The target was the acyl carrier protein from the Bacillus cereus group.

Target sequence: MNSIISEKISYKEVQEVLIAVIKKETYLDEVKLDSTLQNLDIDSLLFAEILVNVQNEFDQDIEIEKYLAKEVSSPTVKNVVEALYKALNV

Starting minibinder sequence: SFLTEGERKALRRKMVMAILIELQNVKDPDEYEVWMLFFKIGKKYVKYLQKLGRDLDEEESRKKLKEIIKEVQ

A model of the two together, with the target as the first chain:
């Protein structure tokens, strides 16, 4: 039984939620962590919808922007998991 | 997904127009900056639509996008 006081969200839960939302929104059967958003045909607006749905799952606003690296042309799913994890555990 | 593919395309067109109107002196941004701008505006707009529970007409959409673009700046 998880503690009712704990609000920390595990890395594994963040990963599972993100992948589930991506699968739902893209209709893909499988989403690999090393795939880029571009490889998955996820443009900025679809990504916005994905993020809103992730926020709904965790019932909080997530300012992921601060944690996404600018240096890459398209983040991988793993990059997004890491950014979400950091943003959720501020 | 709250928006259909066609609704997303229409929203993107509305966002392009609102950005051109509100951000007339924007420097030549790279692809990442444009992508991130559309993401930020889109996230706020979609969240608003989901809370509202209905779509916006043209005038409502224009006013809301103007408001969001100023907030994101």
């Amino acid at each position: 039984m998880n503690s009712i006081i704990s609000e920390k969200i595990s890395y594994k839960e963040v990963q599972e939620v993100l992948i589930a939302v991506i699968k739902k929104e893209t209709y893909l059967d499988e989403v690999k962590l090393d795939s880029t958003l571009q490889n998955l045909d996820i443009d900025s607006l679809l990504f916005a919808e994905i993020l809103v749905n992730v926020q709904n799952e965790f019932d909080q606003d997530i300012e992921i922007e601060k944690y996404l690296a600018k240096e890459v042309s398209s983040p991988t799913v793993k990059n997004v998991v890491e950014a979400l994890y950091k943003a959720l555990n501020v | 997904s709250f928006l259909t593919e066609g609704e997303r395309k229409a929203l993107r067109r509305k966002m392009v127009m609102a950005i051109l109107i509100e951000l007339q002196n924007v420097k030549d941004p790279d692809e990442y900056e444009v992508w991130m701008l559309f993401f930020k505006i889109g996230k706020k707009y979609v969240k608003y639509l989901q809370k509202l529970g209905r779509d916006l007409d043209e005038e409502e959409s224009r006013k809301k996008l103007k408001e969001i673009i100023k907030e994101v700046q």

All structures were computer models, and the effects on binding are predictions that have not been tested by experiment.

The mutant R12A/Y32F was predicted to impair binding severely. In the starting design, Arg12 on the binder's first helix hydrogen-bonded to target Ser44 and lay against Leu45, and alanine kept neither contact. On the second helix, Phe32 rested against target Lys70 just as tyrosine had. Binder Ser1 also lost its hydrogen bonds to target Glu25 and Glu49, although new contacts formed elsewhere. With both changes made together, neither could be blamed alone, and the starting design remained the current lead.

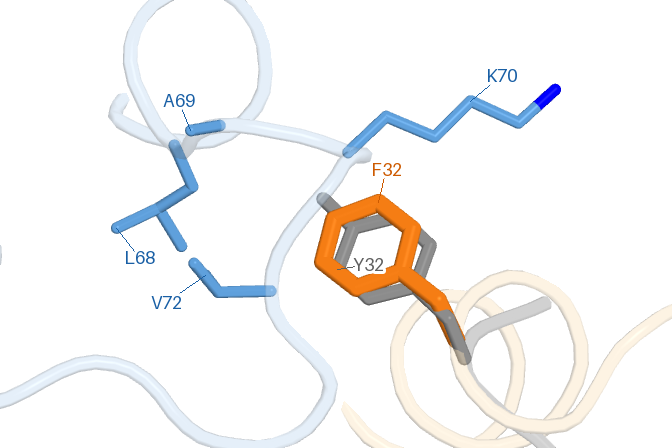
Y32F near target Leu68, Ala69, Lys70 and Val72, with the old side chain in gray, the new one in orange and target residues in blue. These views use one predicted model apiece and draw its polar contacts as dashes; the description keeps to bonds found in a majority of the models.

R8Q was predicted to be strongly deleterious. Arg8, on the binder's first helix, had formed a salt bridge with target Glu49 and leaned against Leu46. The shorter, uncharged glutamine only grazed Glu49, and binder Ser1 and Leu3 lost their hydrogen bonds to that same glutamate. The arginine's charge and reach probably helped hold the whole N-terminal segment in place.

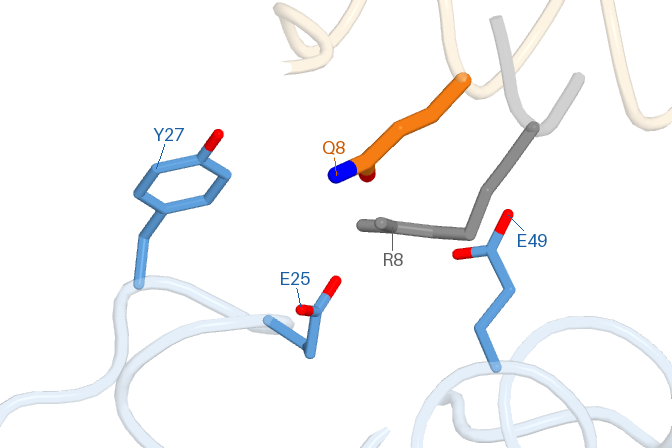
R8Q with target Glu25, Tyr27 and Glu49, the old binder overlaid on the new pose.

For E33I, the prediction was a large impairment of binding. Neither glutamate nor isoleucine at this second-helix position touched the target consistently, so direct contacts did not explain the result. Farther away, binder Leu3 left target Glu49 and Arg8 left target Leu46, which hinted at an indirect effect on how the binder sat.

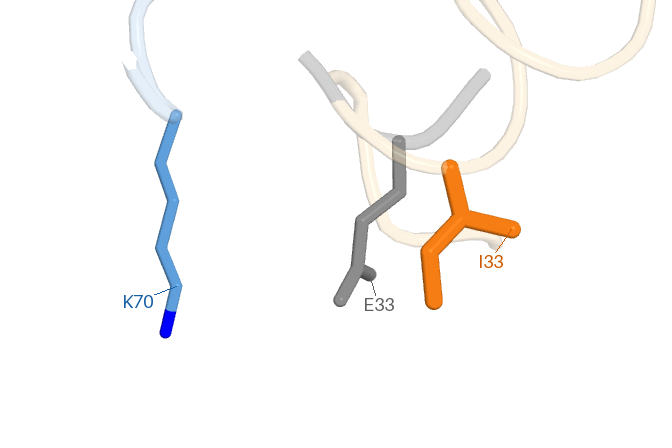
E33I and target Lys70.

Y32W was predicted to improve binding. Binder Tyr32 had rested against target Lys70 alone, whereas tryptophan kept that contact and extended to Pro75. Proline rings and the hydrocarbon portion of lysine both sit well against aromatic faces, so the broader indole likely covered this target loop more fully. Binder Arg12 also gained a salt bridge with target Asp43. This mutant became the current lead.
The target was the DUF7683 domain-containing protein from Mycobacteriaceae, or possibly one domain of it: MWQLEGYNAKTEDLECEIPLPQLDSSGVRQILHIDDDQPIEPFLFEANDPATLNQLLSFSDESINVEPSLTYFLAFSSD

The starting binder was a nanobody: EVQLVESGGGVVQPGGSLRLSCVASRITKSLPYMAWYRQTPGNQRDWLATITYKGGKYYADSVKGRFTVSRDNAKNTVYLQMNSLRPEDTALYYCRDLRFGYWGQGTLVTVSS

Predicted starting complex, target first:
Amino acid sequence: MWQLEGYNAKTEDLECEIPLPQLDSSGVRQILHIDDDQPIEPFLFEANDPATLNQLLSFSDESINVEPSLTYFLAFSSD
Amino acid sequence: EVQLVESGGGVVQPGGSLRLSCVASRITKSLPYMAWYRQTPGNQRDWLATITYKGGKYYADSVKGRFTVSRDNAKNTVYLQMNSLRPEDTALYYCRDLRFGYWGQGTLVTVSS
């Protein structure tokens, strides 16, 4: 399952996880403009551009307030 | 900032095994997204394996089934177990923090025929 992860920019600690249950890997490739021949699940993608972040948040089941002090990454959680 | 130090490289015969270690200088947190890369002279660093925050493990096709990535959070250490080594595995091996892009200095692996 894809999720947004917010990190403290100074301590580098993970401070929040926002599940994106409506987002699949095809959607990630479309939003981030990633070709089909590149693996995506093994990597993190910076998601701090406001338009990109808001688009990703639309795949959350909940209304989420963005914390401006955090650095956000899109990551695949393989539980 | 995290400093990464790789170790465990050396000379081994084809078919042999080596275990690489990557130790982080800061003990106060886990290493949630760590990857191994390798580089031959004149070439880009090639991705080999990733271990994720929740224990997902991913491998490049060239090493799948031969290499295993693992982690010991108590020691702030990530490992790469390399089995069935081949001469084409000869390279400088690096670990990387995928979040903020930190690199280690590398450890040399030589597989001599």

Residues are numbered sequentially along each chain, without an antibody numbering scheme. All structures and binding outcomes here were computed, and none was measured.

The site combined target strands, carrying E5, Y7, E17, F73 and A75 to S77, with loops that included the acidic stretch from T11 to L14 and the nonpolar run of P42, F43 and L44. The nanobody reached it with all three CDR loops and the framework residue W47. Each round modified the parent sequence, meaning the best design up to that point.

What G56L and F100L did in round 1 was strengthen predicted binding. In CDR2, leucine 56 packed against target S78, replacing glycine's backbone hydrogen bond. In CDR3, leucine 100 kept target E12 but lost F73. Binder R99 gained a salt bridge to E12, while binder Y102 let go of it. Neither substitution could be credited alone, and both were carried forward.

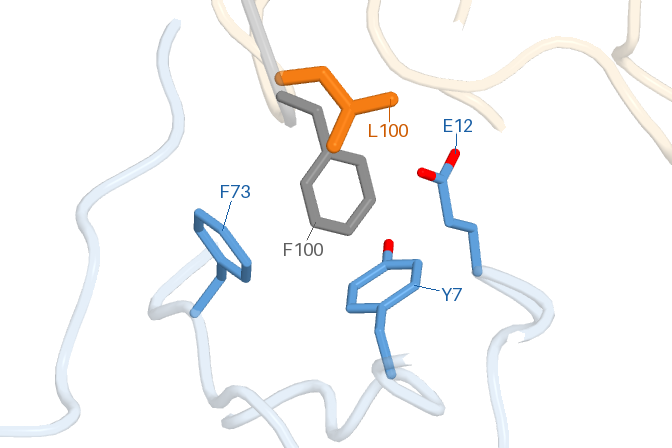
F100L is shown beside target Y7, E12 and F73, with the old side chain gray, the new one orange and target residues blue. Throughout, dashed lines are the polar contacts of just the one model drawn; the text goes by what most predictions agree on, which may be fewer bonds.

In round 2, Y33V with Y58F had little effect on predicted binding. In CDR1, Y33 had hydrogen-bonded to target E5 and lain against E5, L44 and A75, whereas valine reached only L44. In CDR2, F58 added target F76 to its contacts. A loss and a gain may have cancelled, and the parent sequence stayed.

────────────────────────────────────────

### [Task instructions]
Give the entries again, exactly and in full, with no image included.

### [Task answer]
The target was the acyl carrier protein from the Bacillus cereus group.

Target sequence: MNSIISEKISYKEVQEVLIAVIKKETYLDEVKLDSTLQNLDIDSLLFAEILVNVQNEFDQDIEIEKYLAKEVSSPTVKNVVEALYKALNV

Starting minibinder sequence: SFLTEGERKALRRKMVMAILIELQNVKDPDEYEVWMLFFKIGKKYVKYLQKLGRDLDEEESRKKLKEIIKEVQ

A model of the two together, with the target as the first chain:
């Protein structure tokens, strides 16, 4: 039984939620962590919808922007998991 | 997904127009900056639509996008 006081969200839960939302929104059967958003045909607006749905799952606003690296042309799913994890555990 | 593919395309067109109107002196941004701008505006707009529970007409959409673009700046 998880503690009712704990609000920390595990890395594994963040990963599972993100992948589930991506699968739902893209209709893909499988989403690999090393795939880029571009490889998955996820443009900025679809990504916005994905993020809103992730926020709904965790019932909080997530300012992921601060944690996404600018240096890459398209983040991988793993990059997004890491950014979400950091943003959720501020 | 709250928006259909066609609704997303229409929203993107509305966002392009609102950005051109509100951000007339924007420097030549790279692809990442444009992508991130559309993401930020889109996230706020979609969240608003989901809370509202209905779509916006043209005038409502224009006013809301103007408001969001100023907030994101």
């Amino acid at each position: 039984m998880n503690s009712i006081i704990s609000e920390k969200i595990s890395y594994k839960e963040v990963q599972e939620v993100l992948i589930a939302v991506i699968k739902k929104e893209t209709y893909l059967d499988e989403v690999k962590l090393d795939s880029t958003l571009q490889n998955l045909d996820i443009d900025s607006l679809l990504f916005a919808e994905i993020l809103v749905n992730v926020q709904n799952e965790f019932d909080q606003d997530i300012e992921i922007e601060k944690y996404l690296a600018k240096e890459v042309s398209s983040p991988t799913v793993k990059n997004v998991v890491e950014a979400l994890y950091k943003a959720l555990n501020v | 997904s709250f928006l259909t593919e066609g609704e997303r395309k229409a929203l993107r067109r509305k966002m392009v127009m609102a950005i051109l109107i509100e951000l007339q002196n924007v420097k030549d941004p790279d692809e990442y900056e444009v992508w991130m701008l559309f993401f930020k505006i889109g996230k706020k707009y979609v969240k608003y639509l989901q809370k509202l529970g209905r779509d916006l007409d043209e005038e409502e959409s224009r006013k809301k996008l103007k408001e969001i673009i100023k907030e994101v700046q």

All structures were computer models, and the effects on binding are predictions that have not been tested by experiment.

The mutant R12A/Y32F was predicted to impair binding severely. In the starting design, Arg12 on the binder's first helix hydrogen-bonded to target Ser44 and lay against Leu45, and alanine kept neither contact. On the second helix, Phe32 rested against target Lys70 just as tyrosine had. Binder Ser1 also lost its hydrogen bonds to target Glu25 and Glu49, although new contacts formed elsewhere. With both changes made together, neither could be blamed alone, and the starting design remained the current lead.

Y32F near target Leu68, Ala69, Lys70 and Val72, with the old side chain in gray, the new one in orange and target residues in blue. These views use one predicted model apiece and draw its polar contacts as dashes; the description keeps to bonds found in a majority of the models.

R8Q was predicted to be strongly deleterious. Arg8, on the binder's first helix, had formed a salt bridge with target Glu49 and leaned against Leu46. The shorter, uncharged glutamine only grazed Glu49, and binder Ser1 and Leu3 lost their hydrogen bonds to that same glutamate. The arginine's charge and reach probably helped hold the whole N-terminal segment in place.

R8Q with target Glu25, Tyr27 and Glu49, the old binder overlaid on the new pose.

For E33I, the prediction was a large impairment of binding. Neither glutamate nor isoleucine at this second-helix position touched the target consistently, so direct contacts did not explain the result. Farther away, binder Leu3 left target Glu49 and Arg8 left target Leu46, which hinted at an indirect effect on how the binder sat.

E33I and target Lys70.

Y32W was predicted to improve binding. Binder Tyr32 had rested against target Lys70 alone, whereas tryptophan kept that contact and extended to Pro75. Proline rings and the hydrocarbon portion of lysine both sit well against aromatic faces, so the broader indole likely covered this target loop more fully. Binder Arg12 also gained a salt bridge with target Asp43. This mutant became the current lead.
The target was the DUF7683 domain-containing protein from Mycobacteriaceae, or possibly one domain of it: MWQLEGYNAKTEDLECEIPLPQLDSSGVRQILHIDDDQPIEPFLFEANDPATLNQLLSFSDESINVEPSLTYFLAFSSD

The starting binder was a nanobody: EVQLVESGGGVVQPGGSLRLSCVASRITKSLPYMAWYRQTPGNQRDWLATITYKGGKYYADSVKGRFTVSRDNAKNTVYLQMNSLRPEDTALYYCRDLRFGYWGQGTLVTVSS

Predicted starting complex, target first:
Amino acid sequence: MWQLEGYNAKTEDLECEIPLPQLDSSGVRQILHIDDDQPIEPFLFEANDPATLNQLLSFSDESINVEPSLTYFLAFSSD
Amino acid sequence: EVQLVESGGGVVQPGGSLRLSCVASRITKSLPYMAWYRQTPGNQRDWLATITYKGGKYYADSVKGRFTVSRDNAKNTVYLQMNSLRPEDTALYYCRDLRFGYWGQGTLVTVSS
């Protein structure tokens, strides 16, 4: 399952996880403009551009307030 | 900032095994997204394996089934177990923090025929 992860920019600690249950890997490739021949699940993608972040948040089941002090990454959680 | 130090490289015969270690200088947190890369002279660093925050493990096709990535959070250490080594595995091996892009200095692996 894809999720947004917010990190403290100074301590580098993970401070929040926002599940994106409506987002699949095809959607990630479309939003981030990633070709089909590149693996995506093994990597993190910076998601701090406001338009990109808001688009990703639309795949959350909940209304989420963005914390401006955090650095956000899109990551695949393989539980 | 995290400093990464790789170790465990050396000379081994084809078919042999080596275990690489990557130790982080800061003990106060886990290493949630760590990857191994390798580089031959004149070439880009090639991705080999990733271990994720929740224990997902991913491998490049060239090493799948031969290499295993693992982690010991108590020691702030990530490992790469390399089995069935081949001469084409000869390279400088690096670990990387995928979040903020930190690199280690590398450890040399030589597989001599």

Residues are numbered sequentially along each chain, without an antibody numbering scheme. All structures and binding outcomes here were computed, and none was measured.

The site combined target strands, carrying E5, Y7, E17, F73 and A75 to S77, with loops that included the acidic stretch from T11 to L14 and the nonpolar run of P42, F43 and L44. The nanobody reached it with all three CDR loops and the framework residue W47. Each round modified the parent sequence, meaning the best design up to that point.

What G56L and F100L did in round 1 was strengthen predicted binding. In CDR2, leucine 56 packed against target S78, replacing glycine's backbone hydrogen bond. In CDR3, leucine 100 kept target E12 but lost F73. Binder R99 gained a salt bridge to E12, while binder Y102 let go of it. Neither substitution could be credited alone, and both were carried forward.

F100L is shown beside target Y7, E12 and F73, with the old side chain gray, the new one orange and target residues blue. Throughout, dashed lines are the polar contacts of just the one model drawn; the text goes by what most predictions agree on, which may be fewer bonds.

In round 2, Y33V with Y58F had little effect on predicted binding. In CDR1, Y33 had hydrogen-bonded to target E5 and lain against E5, L44 and A75, whereas valine reached only L44. In CDR2, F58 added target F76 to its contacts. A loss and a gain may have cancelled, and the parent sequence stayed.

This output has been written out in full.